Monitoring Recommendations
- Enable rogue access point detection on enterprise WLAN controllers and alert on unauthorized broadcasters using MBSSID advertisements.
- Forward kernel and WLAN driver logs from Snapdragon-based fleets into a centralized logging or SIEM platform to baseline normal frame parsing behavior.
- Track Qualcomm security bulletin advisories and reconcile patch state across mobile, automotive, and networking inventories at each monthly cycle.
How to Mitigate CVE-2025-59609
Immediate Actions Required
- Apply the Qualcomm June 2026 firmware updates to all affected Snapdragon mobile, automotive, IoT, and networking platforms as soon as device OEMs make them available.

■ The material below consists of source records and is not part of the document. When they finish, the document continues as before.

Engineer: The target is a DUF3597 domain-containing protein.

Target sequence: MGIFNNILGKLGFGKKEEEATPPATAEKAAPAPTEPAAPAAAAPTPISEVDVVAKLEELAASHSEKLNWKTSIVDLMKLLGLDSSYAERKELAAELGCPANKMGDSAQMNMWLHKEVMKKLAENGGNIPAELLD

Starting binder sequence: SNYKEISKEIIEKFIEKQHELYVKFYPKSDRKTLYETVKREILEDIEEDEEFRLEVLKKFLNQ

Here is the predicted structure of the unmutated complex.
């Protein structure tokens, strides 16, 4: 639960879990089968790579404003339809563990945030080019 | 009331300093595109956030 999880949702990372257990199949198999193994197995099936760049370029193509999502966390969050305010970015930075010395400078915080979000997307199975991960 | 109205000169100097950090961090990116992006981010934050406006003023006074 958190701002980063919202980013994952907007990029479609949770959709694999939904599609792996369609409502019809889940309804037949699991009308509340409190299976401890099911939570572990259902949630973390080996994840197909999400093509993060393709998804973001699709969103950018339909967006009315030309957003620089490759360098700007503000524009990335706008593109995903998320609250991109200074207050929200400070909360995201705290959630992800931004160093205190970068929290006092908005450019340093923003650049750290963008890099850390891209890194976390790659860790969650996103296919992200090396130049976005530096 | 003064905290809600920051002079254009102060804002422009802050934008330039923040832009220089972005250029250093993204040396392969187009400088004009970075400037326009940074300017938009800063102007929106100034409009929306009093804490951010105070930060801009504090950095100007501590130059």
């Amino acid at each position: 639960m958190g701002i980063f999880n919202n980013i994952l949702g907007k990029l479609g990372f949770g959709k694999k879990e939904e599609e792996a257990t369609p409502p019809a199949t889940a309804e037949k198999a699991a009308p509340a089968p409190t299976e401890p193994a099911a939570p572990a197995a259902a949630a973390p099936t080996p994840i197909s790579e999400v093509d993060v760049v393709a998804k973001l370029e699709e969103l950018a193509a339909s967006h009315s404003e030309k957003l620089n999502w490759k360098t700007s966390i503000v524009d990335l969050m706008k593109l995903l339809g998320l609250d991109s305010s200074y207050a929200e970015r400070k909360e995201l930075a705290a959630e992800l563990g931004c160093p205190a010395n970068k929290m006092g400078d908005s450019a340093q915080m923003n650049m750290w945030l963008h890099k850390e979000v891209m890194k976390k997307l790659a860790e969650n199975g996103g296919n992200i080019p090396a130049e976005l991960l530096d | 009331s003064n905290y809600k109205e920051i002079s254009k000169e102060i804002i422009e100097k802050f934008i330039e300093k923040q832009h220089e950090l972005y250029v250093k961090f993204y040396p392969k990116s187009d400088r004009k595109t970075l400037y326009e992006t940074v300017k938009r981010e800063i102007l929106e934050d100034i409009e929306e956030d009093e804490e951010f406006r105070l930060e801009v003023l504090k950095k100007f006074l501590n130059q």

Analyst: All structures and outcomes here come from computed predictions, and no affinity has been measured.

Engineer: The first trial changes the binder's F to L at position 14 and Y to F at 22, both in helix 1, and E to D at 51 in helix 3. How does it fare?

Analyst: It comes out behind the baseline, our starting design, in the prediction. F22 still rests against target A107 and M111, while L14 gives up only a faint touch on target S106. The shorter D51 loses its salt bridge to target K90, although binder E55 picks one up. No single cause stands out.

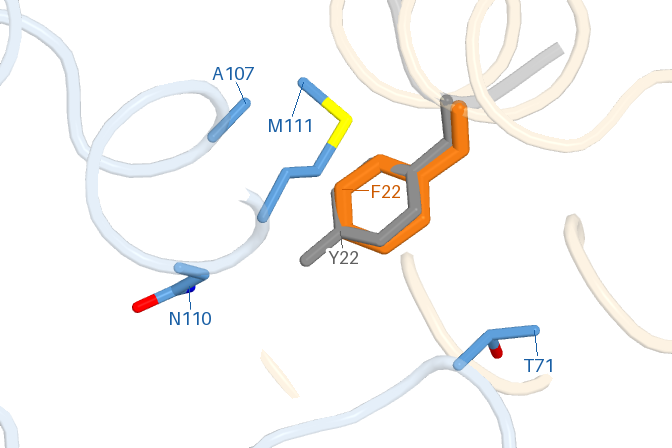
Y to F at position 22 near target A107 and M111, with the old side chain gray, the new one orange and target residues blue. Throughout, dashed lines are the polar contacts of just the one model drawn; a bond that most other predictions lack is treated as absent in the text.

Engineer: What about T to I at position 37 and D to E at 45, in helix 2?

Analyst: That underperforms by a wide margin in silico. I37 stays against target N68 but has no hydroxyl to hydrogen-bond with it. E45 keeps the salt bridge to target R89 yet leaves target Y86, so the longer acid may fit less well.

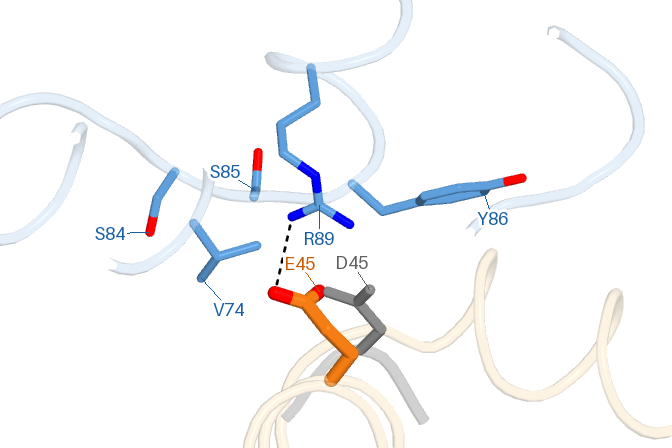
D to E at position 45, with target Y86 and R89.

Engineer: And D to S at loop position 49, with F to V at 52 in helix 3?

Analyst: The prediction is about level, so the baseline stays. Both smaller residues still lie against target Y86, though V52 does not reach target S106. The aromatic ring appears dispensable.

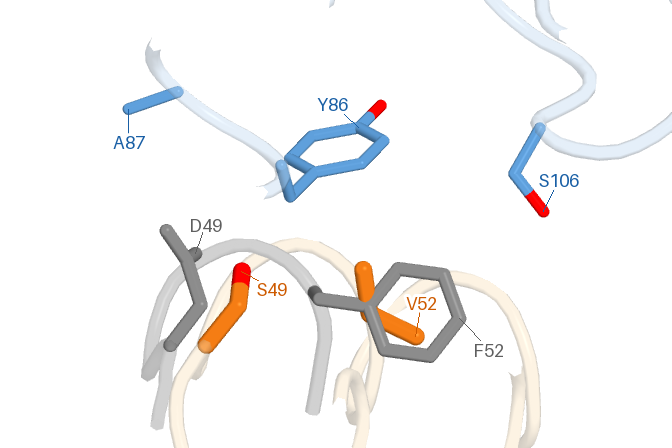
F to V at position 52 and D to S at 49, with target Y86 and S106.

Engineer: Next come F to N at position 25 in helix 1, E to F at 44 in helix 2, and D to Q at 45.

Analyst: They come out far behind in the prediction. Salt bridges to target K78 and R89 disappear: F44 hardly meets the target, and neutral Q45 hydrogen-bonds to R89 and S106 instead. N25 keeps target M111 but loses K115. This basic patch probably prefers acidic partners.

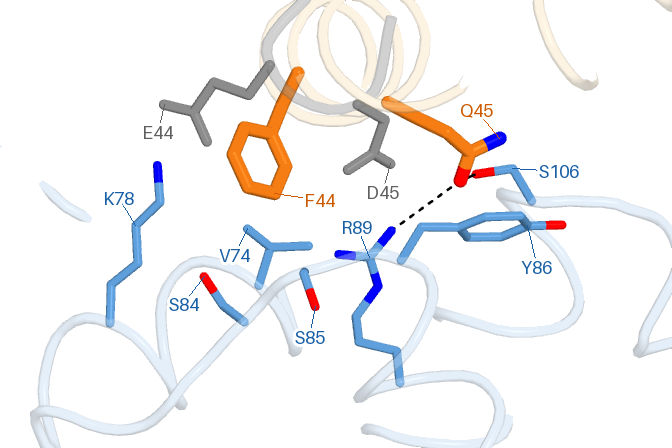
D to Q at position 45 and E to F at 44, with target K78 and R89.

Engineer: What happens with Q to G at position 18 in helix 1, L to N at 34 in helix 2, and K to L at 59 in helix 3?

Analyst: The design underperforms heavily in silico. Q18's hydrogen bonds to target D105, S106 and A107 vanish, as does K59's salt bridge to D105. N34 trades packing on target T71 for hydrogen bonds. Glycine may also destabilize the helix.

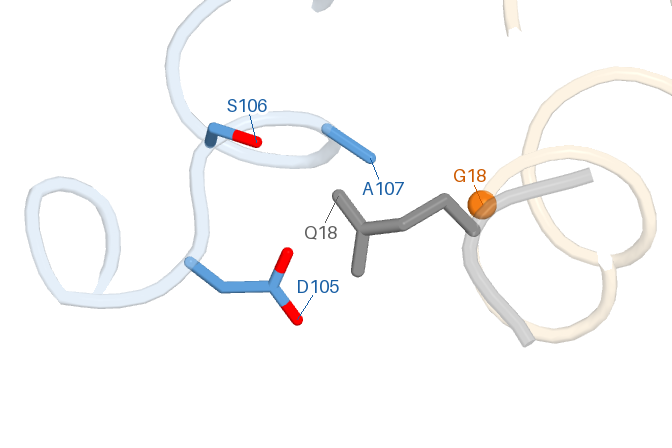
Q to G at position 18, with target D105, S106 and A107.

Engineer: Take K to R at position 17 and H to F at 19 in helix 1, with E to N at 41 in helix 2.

- Inventory Qualcomm WLAN components in the environment using CPE data from the advisory and prioritize patching for devices that connect to untrusted or public Wi-Fi networks.

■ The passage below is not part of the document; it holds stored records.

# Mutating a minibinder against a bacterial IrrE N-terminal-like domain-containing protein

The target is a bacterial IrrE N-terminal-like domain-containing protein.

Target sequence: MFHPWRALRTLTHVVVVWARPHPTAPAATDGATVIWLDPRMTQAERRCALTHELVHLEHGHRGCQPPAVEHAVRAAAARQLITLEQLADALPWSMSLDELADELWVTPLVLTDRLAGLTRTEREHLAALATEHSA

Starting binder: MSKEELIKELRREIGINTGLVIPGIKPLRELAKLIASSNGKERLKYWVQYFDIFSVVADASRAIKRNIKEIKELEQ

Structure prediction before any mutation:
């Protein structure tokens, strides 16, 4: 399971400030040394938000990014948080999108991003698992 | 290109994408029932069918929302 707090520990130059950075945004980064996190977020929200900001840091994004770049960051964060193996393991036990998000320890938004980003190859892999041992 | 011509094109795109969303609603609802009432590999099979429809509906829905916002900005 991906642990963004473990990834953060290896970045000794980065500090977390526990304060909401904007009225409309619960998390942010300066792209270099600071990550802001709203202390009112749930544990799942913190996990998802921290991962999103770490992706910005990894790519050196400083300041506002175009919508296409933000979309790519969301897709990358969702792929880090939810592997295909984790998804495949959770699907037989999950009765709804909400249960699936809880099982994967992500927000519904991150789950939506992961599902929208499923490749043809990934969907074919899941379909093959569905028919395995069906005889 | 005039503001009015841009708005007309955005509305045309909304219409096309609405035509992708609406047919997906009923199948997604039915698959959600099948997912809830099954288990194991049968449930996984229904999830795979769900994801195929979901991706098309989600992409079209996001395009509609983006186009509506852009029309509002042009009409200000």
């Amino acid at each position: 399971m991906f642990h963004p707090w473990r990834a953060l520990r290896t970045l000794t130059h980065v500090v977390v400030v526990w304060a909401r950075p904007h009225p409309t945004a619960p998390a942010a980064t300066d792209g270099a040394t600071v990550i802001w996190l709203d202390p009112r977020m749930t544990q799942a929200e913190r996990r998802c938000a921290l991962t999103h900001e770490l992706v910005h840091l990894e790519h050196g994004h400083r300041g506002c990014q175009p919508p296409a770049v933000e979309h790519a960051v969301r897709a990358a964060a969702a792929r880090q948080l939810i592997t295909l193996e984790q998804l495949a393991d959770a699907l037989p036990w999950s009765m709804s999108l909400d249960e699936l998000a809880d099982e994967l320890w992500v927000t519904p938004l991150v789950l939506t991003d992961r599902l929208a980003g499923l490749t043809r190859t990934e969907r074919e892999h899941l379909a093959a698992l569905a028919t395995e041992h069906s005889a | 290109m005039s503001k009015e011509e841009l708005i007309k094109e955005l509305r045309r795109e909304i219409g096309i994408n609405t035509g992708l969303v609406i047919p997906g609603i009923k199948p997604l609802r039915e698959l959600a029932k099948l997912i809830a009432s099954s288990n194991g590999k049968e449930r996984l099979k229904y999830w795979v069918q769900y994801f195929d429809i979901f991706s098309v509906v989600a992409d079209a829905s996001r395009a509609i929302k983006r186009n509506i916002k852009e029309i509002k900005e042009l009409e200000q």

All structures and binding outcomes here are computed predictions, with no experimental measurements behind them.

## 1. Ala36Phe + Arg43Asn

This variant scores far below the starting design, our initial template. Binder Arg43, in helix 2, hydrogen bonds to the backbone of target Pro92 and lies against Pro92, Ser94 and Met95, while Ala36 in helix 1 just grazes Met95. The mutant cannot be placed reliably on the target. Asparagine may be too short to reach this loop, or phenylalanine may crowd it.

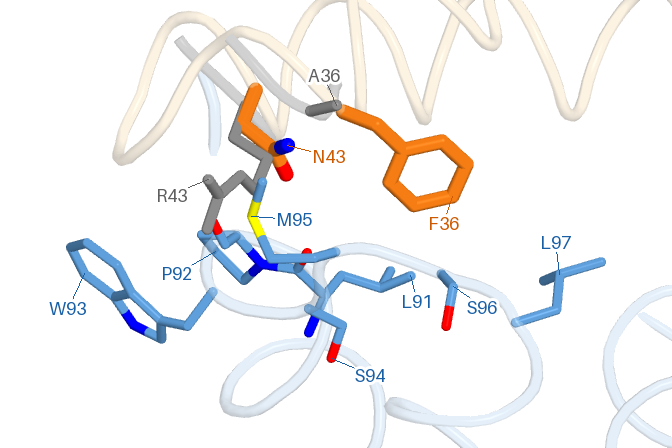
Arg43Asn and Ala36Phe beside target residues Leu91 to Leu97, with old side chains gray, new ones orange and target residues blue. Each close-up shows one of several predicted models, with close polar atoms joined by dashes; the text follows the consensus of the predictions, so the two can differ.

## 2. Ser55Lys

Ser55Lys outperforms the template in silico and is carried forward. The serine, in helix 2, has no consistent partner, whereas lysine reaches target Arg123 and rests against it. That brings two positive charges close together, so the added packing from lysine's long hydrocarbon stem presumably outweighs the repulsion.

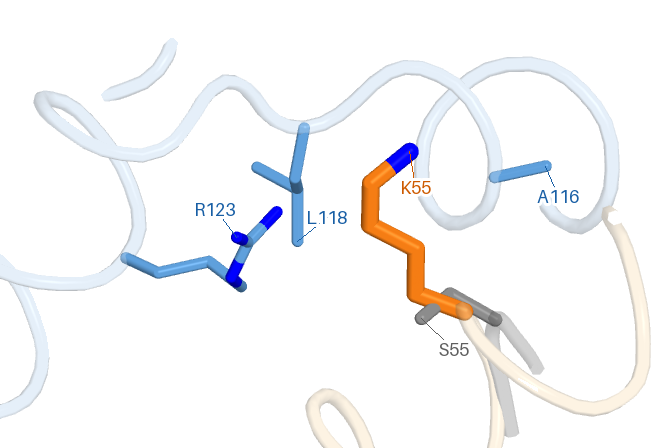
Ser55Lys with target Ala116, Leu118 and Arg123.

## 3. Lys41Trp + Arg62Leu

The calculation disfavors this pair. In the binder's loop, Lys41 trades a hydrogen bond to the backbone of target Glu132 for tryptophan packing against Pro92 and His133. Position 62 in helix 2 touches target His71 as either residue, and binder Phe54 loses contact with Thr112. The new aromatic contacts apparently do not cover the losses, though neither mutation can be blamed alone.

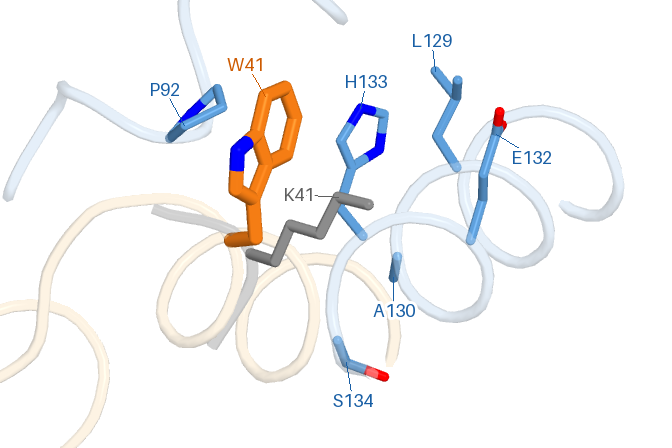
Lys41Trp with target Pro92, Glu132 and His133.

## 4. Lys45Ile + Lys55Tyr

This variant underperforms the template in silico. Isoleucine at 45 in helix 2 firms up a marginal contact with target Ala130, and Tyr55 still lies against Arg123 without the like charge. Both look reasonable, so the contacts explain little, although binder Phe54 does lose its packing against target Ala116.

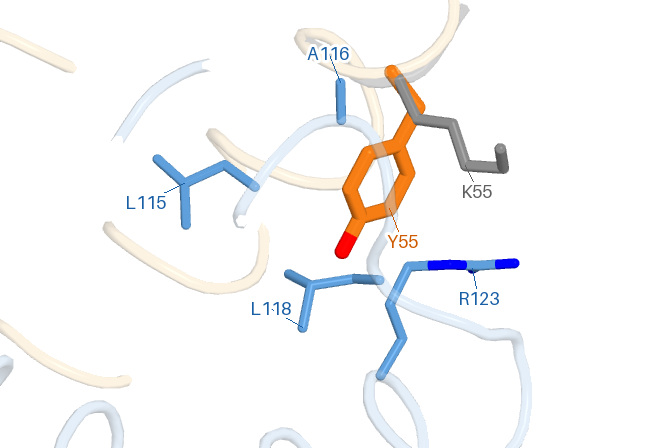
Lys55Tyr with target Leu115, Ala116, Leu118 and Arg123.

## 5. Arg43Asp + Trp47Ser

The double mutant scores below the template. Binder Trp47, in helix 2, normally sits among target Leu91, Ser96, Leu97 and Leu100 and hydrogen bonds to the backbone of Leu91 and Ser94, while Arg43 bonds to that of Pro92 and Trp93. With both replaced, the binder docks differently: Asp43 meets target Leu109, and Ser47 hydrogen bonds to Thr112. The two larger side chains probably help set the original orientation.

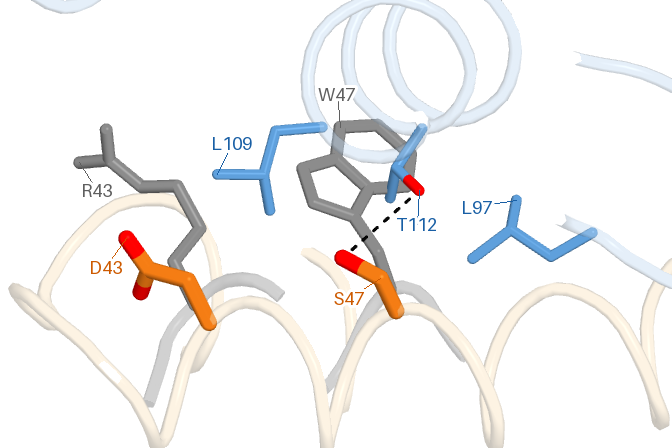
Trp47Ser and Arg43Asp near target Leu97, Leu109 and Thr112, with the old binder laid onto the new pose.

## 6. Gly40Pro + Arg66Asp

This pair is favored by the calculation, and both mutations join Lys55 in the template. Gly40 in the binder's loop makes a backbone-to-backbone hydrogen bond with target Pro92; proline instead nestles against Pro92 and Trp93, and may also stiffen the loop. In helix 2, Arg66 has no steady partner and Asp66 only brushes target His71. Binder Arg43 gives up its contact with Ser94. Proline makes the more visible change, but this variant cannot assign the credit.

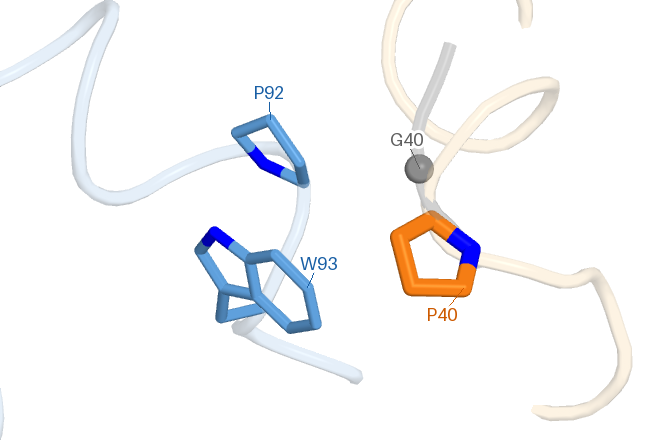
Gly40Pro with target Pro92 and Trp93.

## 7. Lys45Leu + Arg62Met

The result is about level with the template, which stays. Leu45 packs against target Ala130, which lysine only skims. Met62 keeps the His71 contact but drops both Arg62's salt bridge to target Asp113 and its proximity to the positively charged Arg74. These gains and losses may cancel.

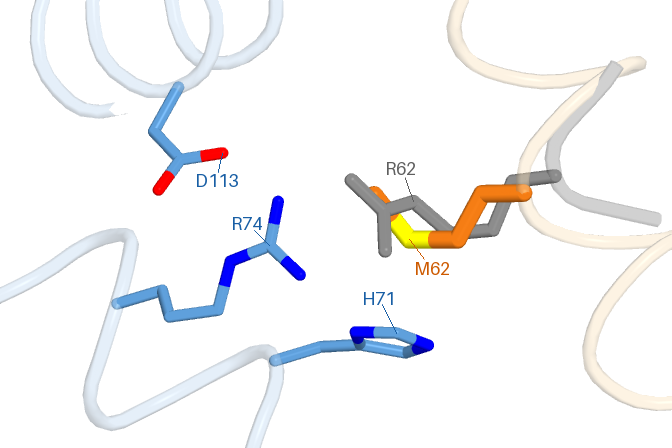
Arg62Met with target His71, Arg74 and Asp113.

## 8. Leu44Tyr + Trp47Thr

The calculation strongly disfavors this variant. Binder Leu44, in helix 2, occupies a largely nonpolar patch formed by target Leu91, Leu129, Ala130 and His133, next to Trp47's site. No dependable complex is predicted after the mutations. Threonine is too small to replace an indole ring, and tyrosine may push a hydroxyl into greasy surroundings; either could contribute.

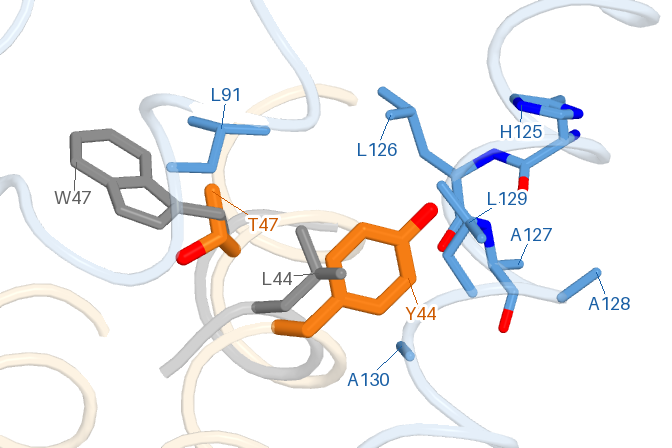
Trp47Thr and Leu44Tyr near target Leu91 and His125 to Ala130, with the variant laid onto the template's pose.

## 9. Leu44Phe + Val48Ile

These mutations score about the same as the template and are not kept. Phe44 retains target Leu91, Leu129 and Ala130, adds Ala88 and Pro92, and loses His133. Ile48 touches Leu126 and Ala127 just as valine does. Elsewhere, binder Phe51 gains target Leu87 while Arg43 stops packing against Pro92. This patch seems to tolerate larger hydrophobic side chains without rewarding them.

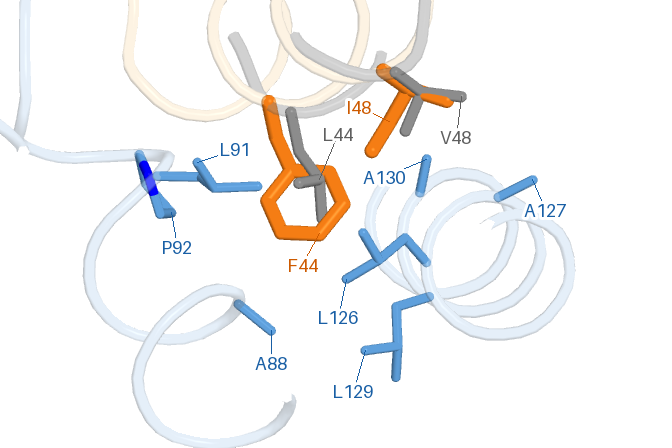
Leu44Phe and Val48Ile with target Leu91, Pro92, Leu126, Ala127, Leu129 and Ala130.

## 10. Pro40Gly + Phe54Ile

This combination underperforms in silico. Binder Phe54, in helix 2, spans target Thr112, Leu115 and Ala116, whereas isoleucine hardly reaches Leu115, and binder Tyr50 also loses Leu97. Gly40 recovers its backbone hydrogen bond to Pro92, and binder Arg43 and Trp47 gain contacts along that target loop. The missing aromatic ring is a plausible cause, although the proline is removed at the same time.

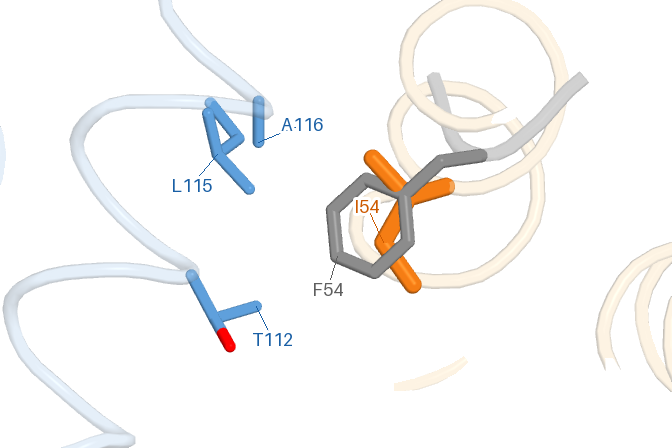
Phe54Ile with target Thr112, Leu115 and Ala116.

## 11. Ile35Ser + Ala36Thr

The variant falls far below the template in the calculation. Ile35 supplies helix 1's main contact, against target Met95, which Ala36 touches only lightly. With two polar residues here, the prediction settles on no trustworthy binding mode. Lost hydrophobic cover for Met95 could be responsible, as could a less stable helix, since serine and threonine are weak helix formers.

- Restrict use of unmanaged Wi-Fi networks on unpatched devices and prefer cellular or wired connectivity for sensitive workloads until firmware is updated.
Patch Information
Qualcomm has released firmware fixes addressing the MBSSID parsing logic. Patches are distributed through OEM device updates and platform firmware images referenced in the Qualcomm Security Bulletin June 2026. Mobile users should install the corresponding Android or vendor-specific security update. Networking and automotive integrators should obtain updated BSPs from Qualcomm or their OEM.
Workarounds
- Disable automatic Wi-Fi scanning and connection to open or unknown SSIDs on unpatched mobile devices.
- Deploy enterprise WIDS or WLAN controller policies that drop management frames with malformed information elements before they reach client devices.
- Segment Qualcomm-based IoT and access point deployments onto isolated VLANs to limit exposure to rogue transmitters until firmware updates are applied.
# Example: disable Wi-Fi auto-join and background scanning on Android via ADB
# (run on managed test devices; consult MDM policies for fleet deployment)
adb shell settings put global wifi_scan_always_enabled 0
adb shell svc wifi disable
Disclaimer: This content was generated using AI. While we strive for accuracy, please verify critical information with official sources.